As my two most recent Meanderings demonstrate, I have been opposed to the commencement of hostilities between the United States (aka “the Coalition”) and Saddam Hussein (aka “Iraq”). Now that those hostilities have commenced, I would like to make it clear that I am opposed to the cessation of those hostilities before the completion of the objectives of the Coalition. In other words, now that they are in there, they need to finish the job.

Today there were anti-war rallies across the UK, most notably in London. In an attempt to repeat the 750,000-strong march before the war, protest organisers managed to bring together 200,000, according to generous estimates. (Not as generous as the 500,000 claimed by the organisers, of course.) I’m not suggesting that 200,000 people is a small turnout. That’s a lot of people against the war. It does demonstrate that 550,000 fewer people felt as strong as they did the first time around.

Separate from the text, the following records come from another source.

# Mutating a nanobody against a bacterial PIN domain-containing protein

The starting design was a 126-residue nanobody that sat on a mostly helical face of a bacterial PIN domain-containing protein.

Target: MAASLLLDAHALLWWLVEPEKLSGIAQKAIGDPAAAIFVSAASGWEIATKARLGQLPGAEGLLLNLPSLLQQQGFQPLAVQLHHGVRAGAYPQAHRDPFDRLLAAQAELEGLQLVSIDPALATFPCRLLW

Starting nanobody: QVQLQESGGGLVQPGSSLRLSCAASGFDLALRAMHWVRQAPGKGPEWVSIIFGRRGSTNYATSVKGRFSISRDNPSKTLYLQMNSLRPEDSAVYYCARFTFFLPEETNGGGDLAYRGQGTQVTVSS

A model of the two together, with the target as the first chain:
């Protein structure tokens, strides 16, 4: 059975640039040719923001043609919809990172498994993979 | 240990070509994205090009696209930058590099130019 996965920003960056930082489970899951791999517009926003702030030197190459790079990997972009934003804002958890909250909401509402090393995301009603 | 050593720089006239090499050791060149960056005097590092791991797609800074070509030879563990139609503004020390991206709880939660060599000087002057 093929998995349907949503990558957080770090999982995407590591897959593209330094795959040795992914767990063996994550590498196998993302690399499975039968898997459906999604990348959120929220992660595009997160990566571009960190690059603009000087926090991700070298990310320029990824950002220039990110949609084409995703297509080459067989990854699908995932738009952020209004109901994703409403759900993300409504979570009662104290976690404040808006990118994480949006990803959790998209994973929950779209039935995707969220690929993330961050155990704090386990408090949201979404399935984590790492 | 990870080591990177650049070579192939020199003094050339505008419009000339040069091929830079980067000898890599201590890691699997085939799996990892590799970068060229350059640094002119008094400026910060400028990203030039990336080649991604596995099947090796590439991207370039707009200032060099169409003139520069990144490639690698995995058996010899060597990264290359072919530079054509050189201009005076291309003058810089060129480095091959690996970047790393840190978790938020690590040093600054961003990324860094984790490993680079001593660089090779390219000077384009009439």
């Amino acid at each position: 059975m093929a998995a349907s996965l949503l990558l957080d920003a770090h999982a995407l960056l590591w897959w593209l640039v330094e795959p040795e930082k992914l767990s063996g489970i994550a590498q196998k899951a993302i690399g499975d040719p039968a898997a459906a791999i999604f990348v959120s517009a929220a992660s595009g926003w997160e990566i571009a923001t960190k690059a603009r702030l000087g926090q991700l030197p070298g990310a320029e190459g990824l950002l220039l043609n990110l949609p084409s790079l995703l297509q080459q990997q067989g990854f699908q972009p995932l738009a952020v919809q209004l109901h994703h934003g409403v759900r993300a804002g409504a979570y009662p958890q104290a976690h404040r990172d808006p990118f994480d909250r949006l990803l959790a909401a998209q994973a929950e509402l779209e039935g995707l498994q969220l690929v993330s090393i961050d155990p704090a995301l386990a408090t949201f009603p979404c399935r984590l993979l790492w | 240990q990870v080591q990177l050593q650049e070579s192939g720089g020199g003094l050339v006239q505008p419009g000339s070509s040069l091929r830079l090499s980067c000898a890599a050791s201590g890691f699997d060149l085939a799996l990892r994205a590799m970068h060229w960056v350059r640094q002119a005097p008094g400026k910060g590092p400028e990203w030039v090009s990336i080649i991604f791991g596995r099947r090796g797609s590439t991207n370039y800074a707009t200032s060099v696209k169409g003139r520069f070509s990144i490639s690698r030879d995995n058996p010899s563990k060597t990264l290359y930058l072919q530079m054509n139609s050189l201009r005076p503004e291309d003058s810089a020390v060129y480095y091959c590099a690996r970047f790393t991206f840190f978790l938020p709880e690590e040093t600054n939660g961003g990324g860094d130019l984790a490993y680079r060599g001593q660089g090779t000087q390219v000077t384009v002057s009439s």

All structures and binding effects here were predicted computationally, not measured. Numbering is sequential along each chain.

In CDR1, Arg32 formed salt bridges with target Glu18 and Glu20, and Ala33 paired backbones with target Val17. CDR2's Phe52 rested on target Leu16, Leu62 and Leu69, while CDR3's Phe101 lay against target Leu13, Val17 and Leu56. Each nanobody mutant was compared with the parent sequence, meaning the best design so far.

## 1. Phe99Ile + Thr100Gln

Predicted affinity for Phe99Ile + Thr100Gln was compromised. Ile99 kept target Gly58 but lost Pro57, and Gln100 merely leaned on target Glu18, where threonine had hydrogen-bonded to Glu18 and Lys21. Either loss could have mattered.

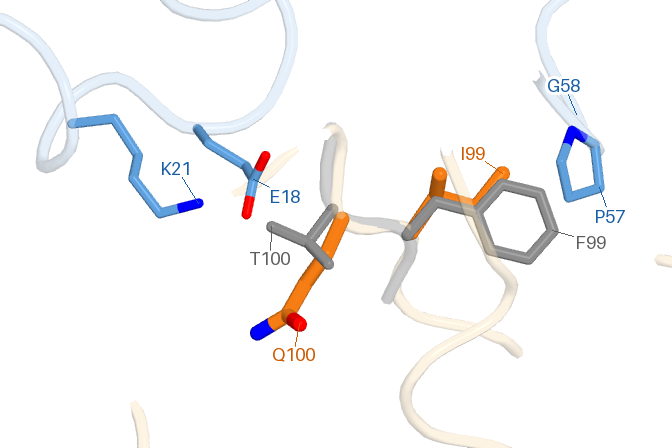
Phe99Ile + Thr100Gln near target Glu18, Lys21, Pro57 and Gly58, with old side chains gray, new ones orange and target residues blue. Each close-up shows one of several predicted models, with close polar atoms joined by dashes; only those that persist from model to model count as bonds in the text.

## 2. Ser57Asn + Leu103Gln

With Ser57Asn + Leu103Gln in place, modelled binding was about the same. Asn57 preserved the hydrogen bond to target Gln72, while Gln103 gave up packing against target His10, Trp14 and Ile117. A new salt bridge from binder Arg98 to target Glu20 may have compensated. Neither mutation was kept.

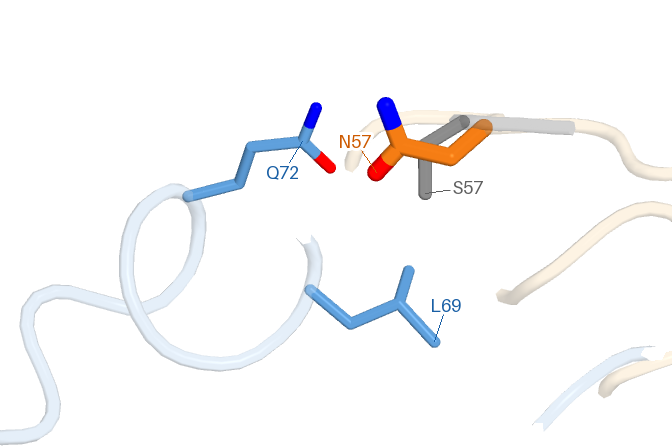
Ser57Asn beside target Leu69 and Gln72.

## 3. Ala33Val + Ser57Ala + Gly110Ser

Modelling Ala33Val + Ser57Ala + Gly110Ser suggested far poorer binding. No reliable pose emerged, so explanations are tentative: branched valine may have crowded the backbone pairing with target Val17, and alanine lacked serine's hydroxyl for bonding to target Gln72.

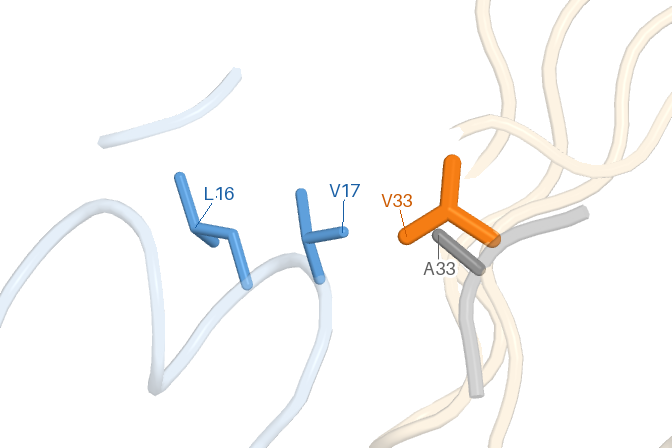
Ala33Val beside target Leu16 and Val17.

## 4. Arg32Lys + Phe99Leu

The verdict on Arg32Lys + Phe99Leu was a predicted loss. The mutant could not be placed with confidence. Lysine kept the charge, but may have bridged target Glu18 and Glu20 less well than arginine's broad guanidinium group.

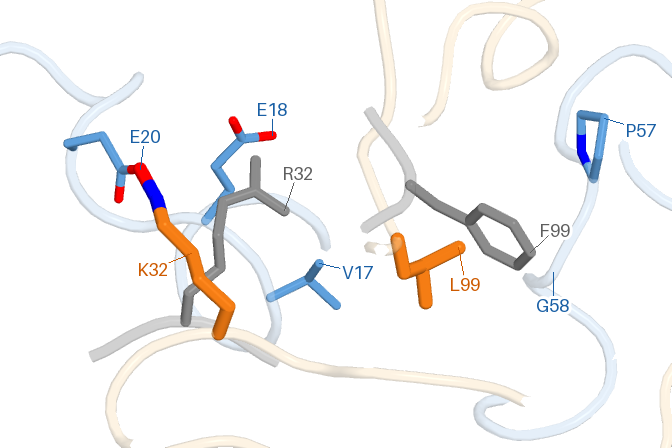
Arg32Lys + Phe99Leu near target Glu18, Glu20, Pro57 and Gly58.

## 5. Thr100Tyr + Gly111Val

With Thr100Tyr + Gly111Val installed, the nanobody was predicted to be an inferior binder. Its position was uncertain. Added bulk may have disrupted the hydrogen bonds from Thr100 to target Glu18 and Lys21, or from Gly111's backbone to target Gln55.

Just like the leader of the Liberal Democrat party, Charles Kennedy, I voiced principled objection to the war, but now that Parliament has voted and backed the action in a sizable majority, it is time to unite. I note that the liberal democrats in both houses of the US Congress agreed with unanimous resolutions to support the war effort. This is one of the few times I have ever agreed with liberal democrats in either the UK or US meanings of that term.

If I believed that the war against Saddam is immoral, I would not care about the voice of the majority. That is the belief and view of some of the protesters. I just believe that he war is inadvisable and unsupportable in international law. If international law has just evolved in a significant way, then we will have to live in the world as it has become.

I hope that Saddam is replaced by a workable and stable political solution for the Iraqi people.